SEC okays Nasdaq pilot for tokenized stock trading

The U.S. SEC has approved Nasdaq’s pilot for tokenized stock trading, allowing qualified participants to trade and settle selected equities in tokenized form on the same venue as traditional shares. The tokenized stock represents the same underlying real-world asset, with the same rights, pricing, and investor protections as standard equities. The pilot is limited to Russell 1000 constituents and major index-linked ETFs. Nasdaq previously filed the proposal in September to improve market processes (including proxy voting) and aims to support faster settlement workflows, while addressing SEC concerns around market surveillance and potential pricing discrepancies through amended safeguards. Nasdaq is building the infrastructure with Kraken and tokenization platform Backed. The approval also follows broader momentum: DTCC tokenization initiatives and ICE (NYSE owner) support for tokenized stocks via an OKX-backed project.
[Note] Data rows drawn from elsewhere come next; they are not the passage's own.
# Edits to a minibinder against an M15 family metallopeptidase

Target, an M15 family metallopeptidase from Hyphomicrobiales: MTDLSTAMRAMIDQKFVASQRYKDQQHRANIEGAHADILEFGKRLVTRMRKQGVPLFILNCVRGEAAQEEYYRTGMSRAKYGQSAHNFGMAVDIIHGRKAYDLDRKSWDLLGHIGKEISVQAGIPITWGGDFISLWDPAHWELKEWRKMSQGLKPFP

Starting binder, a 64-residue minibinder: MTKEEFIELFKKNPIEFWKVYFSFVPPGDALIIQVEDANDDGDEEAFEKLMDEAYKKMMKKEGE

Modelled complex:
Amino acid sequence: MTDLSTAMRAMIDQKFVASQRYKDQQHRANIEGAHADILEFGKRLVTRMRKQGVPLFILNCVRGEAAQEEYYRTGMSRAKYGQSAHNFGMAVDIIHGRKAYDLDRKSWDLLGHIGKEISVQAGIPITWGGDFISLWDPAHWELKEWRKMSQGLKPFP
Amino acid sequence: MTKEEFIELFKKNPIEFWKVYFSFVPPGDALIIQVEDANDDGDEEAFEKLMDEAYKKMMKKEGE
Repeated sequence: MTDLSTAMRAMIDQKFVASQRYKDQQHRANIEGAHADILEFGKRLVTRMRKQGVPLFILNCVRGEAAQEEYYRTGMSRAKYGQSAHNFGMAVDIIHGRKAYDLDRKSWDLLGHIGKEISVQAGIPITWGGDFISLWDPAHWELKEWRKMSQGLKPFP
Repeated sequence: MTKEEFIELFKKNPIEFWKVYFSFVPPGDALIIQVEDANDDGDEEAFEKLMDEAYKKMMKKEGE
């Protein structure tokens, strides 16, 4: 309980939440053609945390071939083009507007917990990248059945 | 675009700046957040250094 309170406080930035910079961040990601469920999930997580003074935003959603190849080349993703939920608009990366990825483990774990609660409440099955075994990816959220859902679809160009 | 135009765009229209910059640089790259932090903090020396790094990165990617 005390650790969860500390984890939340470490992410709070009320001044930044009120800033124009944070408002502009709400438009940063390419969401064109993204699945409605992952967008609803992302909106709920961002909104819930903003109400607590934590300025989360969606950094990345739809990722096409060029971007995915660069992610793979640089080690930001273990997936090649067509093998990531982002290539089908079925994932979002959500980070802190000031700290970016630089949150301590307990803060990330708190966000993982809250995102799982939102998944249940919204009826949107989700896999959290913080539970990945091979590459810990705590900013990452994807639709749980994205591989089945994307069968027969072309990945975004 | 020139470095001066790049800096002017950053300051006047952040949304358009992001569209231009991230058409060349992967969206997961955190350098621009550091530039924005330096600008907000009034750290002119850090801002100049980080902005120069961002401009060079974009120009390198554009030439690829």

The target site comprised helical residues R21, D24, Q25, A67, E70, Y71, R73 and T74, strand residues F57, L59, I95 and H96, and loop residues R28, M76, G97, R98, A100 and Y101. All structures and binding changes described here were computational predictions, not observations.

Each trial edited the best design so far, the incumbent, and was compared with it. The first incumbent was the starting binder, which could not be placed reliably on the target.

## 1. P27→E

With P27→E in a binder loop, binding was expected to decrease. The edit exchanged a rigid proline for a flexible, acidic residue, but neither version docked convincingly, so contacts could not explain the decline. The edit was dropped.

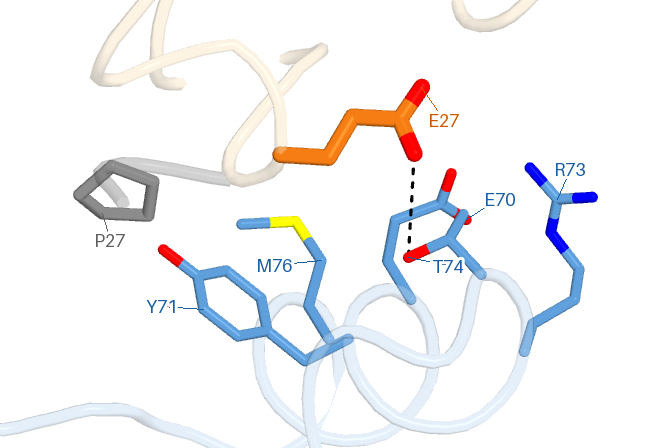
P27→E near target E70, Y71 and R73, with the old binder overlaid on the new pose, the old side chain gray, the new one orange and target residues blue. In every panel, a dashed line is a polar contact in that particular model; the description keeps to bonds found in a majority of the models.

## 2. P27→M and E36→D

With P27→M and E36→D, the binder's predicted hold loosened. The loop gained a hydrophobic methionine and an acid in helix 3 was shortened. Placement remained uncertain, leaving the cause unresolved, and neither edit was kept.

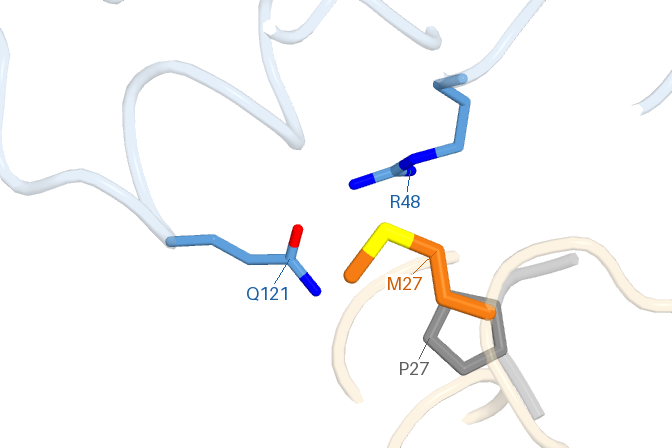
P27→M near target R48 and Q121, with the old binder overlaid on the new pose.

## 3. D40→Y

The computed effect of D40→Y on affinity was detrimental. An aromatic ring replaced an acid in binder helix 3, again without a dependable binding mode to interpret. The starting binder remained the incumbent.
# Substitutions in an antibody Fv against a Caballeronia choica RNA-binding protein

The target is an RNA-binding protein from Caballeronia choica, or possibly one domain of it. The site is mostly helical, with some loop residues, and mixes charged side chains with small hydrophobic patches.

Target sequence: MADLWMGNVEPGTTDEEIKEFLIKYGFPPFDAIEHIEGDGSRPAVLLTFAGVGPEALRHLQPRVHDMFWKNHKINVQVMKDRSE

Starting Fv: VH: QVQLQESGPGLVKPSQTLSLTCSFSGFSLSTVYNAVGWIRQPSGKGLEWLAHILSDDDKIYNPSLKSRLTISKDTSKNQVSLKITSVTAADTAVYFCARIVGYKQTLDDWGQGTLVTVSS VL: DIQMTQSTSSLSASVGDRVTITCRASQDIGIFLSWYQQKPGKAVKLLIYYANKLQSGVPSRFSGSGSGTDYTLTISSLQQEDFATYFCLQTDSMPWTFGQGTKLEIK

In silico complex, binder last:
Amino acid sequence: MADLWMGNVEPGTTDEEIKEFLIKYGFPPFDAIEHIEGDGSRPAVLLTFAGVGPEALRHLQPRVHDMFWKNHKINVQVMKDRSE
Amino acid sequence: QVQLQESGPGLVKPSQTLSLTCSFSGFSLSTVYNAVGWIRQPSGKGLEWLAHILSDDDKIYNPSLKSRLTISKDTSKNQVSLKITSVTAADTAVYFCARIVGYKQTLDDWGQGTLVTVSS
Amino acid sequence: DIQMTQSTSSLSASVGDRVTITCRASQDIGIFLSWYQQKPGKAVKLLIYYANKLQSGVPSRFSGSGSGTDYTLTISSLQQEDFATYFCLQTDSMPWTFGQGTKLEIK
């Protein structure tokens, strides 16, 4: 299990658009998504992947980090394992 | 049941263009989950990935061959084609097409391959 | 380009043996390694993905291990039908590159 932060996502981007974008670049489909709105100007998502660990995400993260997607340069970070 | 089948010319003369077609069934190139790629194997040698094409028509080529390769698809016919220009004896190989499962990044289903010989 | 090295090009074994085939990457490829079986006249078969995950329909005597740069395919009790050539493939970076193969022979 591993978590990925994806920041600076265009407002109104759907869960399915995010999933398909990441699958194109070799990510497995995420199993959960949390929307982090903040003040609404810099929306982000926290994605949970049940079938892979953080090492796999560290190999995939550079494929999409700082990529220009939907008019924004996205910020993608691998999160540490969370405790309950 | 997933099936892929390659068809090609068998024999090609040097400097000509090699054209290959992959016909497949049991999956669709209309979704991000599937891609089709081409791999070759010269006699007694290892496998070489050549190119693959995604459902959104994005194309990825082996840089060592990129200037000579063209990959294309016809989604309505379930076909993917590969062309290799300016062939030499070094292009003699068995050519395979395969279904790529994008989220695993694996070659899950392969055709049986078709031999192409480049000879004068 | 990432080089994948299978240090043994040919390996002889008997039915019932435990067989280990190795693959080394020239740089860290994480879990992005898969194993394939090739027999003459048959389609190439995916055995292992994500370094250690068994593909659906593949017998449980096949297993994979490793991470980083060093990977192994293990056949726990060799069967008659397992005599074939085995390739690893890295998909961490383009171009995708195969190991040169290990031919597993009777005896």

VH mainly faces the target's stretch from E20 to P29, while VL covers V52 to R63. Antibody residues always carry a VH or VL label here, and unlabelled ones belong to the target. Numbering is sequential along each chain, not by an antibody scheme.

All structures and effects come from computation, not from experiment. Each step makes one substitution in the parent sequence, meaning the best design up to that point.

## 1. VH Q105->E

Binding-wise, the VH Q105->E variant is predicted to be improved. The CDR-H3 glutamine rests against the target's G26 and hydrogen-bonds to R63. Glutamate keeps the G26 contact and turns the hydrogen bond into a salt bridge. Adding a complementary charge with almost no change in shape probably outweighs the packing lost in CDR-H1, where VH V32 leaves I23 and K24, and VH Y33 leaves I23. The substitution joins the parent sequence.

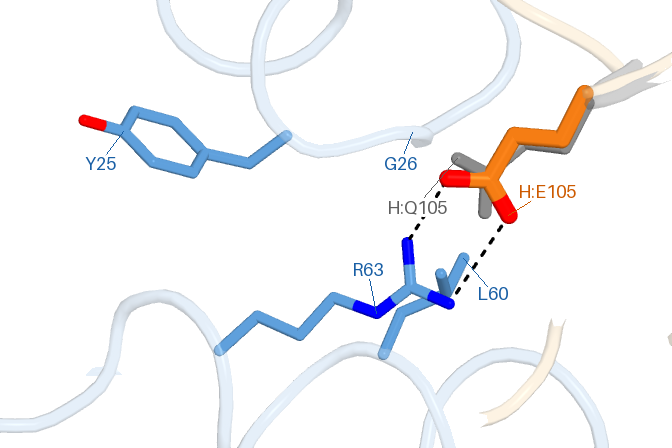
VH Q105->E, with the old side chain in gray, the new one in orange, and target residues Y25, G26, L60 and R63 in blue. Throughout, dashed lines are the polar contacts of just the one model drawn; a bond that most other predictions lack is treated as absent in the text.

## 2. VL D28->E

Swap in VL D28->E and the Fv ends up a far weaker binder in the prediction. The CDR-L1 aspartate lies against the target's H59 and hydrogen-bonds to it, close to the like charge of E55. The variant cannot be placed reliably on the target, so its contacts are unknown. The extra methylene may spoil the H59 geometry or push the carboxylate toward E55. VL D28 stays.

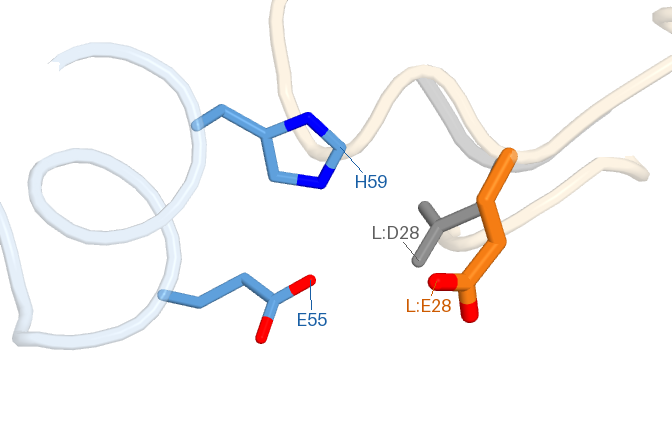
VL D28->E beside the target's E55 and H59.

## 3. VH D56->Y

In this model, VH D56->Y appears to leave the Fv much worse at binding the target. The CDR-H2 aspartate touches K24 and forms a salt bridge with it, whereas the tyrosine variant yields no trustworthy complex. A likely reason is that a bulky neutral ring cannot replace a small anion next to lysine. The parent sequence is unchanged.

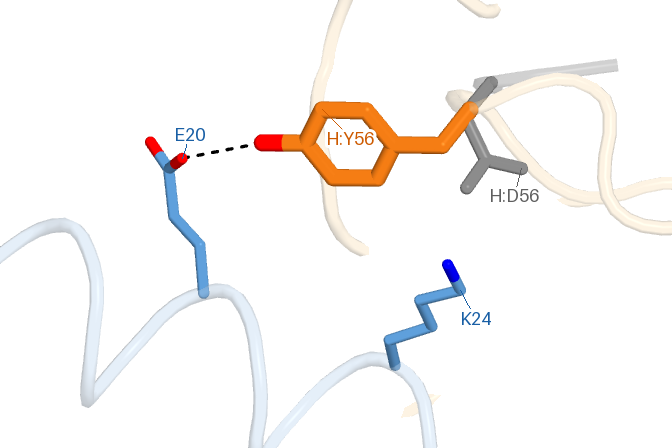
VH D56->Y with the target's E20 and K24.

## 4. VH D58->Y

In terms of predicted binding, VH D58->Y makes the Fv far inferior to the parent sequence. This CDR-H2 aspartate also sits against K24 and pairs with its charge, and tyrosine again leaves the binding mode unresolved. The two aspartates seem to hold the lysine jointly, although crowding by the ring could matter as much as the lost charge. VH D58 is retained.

For crypto traders, this is not a spot-crypto catalyst, but it is a regulatory milestone for tokenized securities. It can reinforce the long-term RWA narrative and improve sentiment toward compliant tokenized trading infrastructure—mainly a medium- to long-term theme.
Neutral
Short term: the news mainly affects TradFi market structure and securities settlement. It does not create an immediate, direct demand shock for any specific crypto asset, so price impact on a particular token is unlikely. Medium/long term: regulatory acceptance of tokenized stock trading and clearer safeguards for surveillance and pricing can strengthen the legitimacy of RWA tokenization. That supports the broader thesis that compliant on-chain financial plumbing will expand over time. Traders may see this as incremental positive sentiment for the sector, but without a direct token linkage, the overall market impact is best viewed as neutral.